三波監視官が席をはずしているので、会話も気が楽だ。
「ああ、出国時のチェックをしっかりやってくれてりゃいいんだが、隣国さんも今いろいろとごたごたしてるらしいから、密航者の監視まで手が回らないんだろう」
そういうと片山は煙草をくわえて火をつけた。
「それはそうと芹香、賭けは俺の勝ちって事でいいんだよな?」
片山の言葉に、芹香は思い切り眉間にしわを寄せる。
「はぁ? 何言ってんの? あんたがスタンガンの餌食になって、取り逃がした子を私が身柄確保したんだよ? それでも私にお昼奢れっていうの?」
「やっぱダメか……タダ飯一食分損しちまったなあ」
苦笑いしている片山を見て、芹香は引き出しからシリアルバーのパックを1つ取り出した。

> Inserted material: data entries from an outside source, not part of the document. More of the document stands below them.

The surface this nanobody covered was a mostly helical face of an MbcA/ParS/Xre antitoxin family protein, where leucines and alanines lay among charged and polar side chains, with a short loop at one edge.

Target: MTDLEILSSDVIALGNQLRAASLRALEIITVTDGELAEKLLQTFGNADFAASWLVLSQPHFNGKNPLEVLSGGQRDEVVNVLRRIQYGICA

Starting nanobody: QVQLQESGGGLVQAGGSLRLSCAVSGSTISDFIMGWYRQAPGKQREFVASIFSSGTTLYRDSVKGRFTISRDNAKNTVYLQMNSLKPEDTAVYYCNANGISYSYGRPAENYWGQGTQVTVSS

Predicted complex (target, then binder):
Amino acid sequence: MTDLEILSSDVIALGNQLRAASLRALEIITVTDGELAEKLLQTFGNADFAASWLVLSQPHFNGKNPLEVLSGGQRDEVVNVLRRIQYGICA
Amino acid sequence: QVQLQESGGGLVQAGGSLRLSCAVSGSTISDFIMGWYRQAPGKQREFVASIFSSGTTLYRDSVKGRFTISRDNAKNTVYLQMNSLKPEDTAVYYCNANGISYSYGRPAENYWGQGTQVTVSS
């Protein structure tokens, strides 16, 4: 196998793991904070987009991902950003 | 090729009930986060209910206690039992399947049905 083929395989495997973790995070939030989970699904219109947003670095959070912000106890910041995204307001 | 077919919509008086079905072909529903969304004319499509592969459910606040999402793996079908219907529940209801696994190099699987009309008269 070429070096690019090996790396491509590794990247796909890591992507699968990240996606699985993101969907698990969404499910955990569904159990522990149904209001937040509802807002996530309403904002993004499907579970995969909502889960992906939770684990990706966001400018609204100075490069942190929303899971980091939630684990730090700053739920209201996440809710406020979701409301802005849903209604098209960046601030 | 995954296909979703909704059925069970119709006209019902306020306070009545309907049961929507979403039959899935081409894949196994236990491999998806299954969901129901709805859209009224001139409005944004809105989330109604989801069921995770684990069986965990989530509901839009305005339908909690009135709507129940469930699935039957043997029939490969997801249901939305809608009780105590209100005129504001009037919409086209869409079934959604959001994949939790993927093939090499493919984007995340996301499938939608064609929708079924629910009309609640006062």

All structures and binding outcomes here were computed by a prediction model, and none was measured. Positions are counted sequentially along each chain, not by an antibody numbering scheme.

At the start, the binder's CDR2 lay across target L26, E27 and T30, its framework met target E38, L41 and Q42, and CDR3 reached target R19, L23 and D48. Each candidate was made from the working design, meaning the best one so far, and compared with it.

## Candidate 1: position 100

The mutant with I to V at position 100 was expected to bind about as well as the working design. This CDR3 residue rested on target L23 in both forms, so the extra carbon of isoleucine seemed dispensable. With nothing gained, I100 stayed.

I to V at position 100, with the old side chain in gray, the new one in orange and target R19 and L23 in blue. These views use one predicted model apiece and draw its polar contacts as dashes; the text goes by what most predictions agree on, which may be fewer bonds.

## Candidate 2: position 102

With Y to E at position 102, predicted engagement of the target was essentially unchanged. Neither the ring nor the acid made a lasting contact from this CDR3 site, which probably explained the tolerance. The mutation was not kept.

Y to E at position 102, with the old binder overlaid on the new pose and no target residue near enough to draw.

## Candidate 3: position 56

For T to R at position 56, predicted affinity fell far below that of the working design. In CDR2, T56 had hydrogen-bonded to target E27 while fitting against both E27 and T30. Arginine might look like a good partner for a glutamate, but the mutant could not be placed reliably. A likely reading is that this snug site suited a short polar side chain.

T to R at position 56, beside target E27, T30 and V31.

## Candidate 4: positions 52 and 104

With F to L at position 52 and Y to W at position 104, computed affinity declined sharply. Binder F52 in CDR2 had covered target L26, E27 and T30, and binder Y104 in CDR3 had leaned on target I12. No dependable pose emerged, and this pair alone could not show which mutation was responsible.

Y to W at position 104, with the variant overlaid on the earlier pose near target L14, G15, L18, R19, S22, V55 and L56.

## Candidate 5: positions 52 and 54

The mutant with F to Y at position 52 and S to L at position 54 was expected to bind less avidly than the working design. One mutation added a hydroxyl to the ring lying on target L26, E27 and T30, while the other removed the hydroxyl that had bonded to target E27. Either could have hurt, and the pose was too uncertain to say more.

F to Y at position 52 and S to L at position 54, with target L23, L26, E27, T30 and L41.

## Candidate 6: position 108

「ほら、これ。昼ご飯にしないさいよ。結構いけるわよ」
芹香が投げたパックを片手で受け取り、今度は片山が眉間にしわをよせた。
「こんなおやつじゃ3分ともたねーよ」
そう言いながらも片山はパックを開けて、シリアルバーをかじりはじめる。
「おはようございまーす」
オフィスの入り口から、第2当直シフトに入る執行官が、挨拶をしながら入ってきた。
「それじゃあ、交代要員も来たし、私帰るわ」
端末の電源をシャットダウンして芹香は椅子から立ち上がる。
「え? 出動報告書もう書いたのか? 俺、まだ見出ししか書けてねーよ」
驚いたような顔をしている片山に、芹香はにっこり笑ってみせる
「護送車のノートパソコン借りて、移動中に書いちゃった」
「うわ、ずっるい。影でそんなことやってたのかよ!」
悔しそうな顔の片山を無視して、芹香は他の執行官に挨拶をすると、一係のオフィスを出た。

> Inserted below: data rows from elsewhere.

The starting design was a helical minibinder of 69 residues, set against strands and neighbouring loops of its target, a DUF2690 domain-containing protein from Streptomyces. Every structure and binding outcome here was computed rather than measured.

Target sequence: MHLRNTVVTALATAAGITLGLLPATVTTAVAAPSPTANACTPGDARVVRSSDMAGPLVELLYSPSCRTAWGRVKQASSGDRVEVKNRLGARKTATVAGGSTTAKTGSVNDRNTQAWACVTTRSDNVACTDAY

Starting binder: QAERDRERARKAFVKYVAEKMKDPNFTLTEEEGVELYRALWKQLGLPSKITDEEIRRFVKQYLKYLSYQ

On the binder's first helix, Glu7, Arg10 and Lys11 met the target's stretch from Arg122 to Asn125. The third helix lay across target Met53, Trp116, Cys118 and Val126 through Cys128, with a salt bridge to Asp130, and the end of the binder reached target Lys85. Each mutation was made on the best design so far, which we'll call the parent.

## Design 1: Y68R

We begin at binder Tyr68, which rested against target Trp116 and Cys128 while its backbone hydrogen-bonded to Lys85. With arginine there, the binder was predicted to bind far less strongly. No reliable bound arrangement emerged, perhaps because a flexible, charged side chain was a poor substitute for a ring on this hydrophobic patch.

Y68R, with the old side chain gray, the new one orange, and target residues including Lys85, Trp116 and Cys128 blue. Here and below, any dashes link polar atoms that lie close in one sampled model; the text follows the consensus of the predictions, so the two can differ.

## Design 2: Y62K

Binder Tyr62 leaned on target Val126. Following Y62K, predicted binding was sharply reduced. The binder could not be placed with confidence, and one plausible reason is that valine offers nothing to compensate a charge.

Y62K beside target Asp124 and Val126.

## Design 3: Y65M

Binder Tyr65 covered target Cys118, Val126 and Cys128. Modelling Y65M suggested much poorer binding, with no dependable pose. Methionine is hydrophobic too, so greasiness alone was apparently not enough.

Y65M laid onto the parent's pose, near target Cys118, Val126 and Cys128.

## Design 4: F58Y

すぐに執行官宿舎へは戻らず、ワンフロア上にある分析室に向かう。
非番だと言っていた真里亜が、案の定呼び出されたとメールを送ってきていたからだ。
分析室に入ると、真里亜はコンソールに向かい画面に向かって誰かと話をしているところだった。
『あら、芹香ちゃんじゃない、久しぶりねぇ。元気だった?』
画面に映る女性が、芹香に向かって手を振っていた。
「お久しぶりです、唐之杜先生。あいかわらずお綺麗で」
芹香は、真里亜が座る椅子の背に肘をおきながら、画面の向こうにいる志恩に笑いかけた。

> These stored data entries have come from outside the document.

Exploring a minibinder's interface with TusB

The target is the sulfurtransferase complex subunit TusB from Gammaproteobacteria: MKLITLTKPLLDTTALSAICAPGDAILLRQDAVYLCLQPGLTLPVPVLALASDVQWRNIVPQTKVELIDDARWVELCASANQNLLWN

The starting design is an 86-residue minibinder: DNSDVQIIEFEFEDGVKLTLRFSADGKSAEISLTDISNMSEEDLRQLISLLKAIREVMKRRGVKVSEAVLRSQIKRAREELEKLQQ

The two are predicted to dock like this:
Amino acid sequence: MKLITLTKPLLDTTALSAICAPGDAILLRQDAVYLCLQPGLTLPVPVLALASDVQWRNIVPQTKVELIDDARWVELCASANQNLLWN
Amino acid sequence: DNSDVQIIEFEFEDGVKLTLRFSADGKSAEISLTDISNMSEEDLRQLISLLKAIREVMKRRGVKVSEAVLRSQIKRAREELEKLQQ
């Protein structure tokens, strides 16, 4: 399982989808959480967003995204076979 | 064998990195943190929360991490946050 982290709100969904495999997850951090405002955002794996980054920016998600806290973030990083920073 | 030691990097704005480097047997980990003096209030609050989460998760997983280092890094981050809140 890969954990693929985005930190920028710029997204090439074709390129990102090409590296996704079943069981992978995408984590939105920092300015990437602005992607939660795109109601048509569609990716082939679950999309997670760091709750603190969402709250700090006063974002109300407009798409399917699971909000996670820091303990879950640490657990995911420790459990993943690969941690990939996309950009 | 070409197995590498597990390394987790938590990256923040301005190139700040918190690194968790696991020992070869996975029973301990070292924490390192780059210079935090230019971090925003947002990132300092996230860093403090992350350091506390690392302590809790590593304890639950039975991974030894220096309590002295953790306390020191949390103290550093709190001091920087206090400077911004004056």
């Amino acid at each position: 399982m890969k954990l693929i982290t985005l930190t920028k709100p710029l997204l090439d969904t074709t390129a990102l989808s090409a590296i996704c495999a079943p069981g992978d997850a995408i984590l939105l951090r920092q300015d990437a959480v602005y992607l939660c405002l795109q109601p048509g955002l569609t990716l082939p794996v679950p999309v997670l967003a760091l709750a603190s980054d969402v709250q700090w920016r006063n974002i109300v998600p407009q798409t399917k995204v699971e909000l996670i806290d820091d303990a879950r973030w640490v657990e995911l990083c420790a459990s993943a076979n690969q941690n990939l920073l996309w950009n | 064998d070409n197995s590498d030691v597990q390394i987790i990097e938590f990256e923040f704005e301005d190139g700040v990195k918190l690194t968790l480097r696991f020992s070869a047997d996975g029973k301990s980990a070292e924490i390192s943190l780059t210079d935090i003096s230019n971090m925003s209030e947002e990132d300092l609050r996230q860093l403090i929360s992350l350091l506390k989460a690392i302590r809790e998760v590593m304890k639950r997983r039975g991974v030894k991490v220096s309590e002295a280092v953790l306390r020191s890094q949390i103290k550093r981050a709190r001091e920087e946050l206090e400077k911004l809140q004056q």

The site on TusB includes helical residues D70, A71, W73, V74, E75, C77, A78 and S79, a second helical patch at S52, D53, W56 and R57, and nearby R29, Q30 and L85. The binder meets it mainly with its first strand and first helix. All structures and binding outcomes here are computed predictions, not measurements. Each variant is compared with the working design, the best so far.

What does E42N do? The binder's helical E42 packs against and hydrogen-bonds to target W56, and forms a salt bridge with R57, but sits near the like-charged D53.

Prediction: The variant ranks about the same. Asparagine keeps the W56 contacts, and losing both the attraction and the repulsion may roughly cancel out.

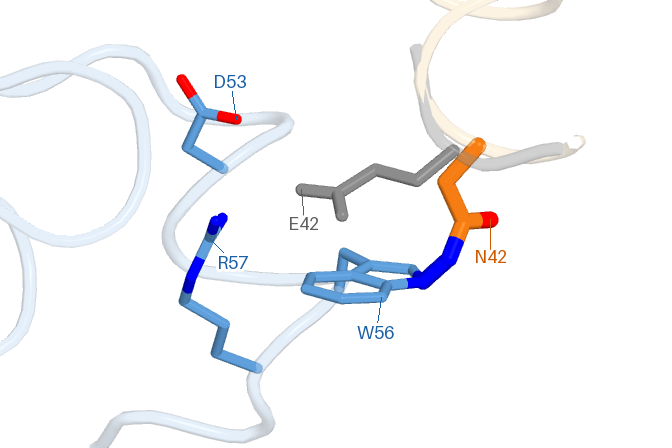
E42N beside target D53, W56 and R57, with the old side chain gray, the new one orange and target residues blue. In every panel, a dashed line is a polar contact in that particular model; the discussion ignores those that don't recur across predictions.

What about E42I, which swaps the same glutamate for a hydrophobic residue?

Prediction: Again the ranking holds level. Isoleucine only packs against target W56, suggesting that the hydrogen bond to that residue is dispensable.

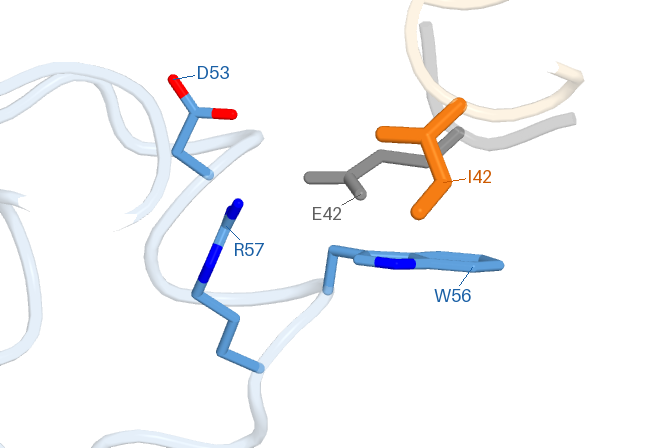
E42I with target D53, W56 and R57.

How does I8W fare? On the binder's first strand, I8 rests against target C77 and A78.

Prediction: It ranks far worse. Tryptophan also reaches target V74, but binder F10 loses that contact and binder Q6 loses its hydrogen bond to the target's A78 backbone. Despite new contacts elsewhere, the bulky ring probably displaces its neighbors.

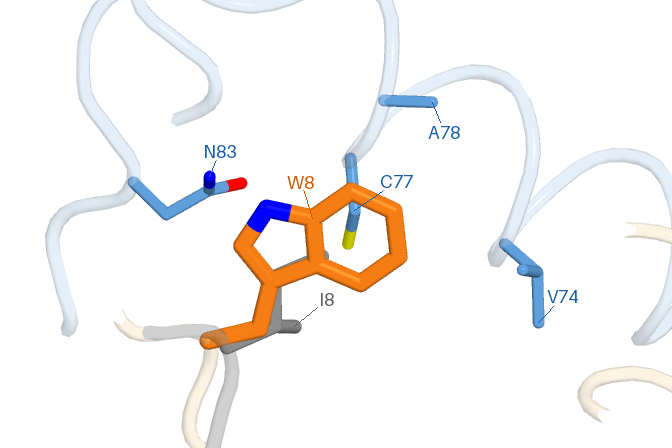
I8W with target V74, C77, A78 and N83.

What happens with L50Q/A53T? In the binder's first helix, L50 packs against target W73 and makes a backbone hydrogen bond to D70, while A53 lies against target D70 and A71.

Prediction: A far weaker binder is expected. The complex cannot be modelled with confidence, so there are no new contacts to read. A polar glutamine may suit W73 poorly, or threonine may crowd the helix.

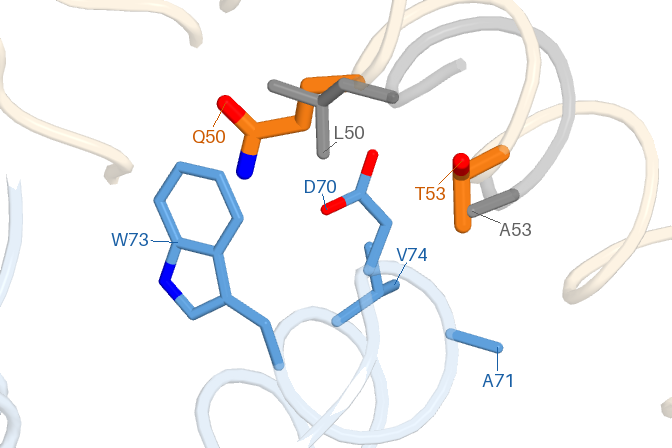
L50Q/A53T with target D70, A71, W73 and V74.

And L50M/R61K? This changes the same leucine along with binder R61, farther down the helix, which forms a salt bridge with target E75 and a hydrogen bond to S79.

『芹香ちゃんは、あいかわらず口が上手いわね。でもどうせ、真里亜ちゃんには負けるけどとか思ってるんでしょ』
「さすが凄腕分析官、お見通しですね。そりゃあ、うちの子がいちばんかわいいですから」
そう笑顔で返事をする芹香に、画面の向こうで志恩が肩をすくめてみせる。
『そう言うと思ったわよ。ところでそっちは忙しいの? 午前中出動あったって聞いたけど?』
「潜在犯クラスの犯罪係数持ち密入国者が最近増えてます。まぁ密入国しようなんて考え持ってる時点で潜在犯みたいなもんですし。最近の出動はもっぱら密入国者の身柄確保ですよ」
『そう、どこも大変ねぇ。あ、真里亜ちゃん、こっちからのデータ転送完了したわ。受信出来てるか確認してみてくれる?』
「はい……あ、大丈夫です、全部頂きました。ありがとうございます志恩さん。助かります」
真里亜は、そう言うと、高速でキーボードを叩き、コマンドを入力しはじめた。
『かわいい真里亜ちゃんの為ならお安いご用よ。なにかあったら、いつでも呼び出して。それじゃ、芹香ちゃんまたね』
「お疲れ様です」
芹香が画面に向かって頭を下げると、志恩は手を振り、数秒後に通信画面はクローズした。
「芹香、ちょっと……」
コマンドを打ち込む手を止め、真里亜が斜め後ろにいた芹香を手招きした。
「何?」
ディスプレイを見て欲しいのかと思った芹香が、コンソールに顔を近づけると、真里亜の手が芹香のネクタイをつかんで引っ張った
「ちょっと真里亜、何……」
文句を言いかけた唇を、真里亜が口づけで塞ぐ。
「さっき、かわいいって言ってくれたから、ご褒美です」
真里亜はにっこり笑ってそう言うと、何事も無かったかのようにコンソールに向き直り、キーボードを叩きはじめた。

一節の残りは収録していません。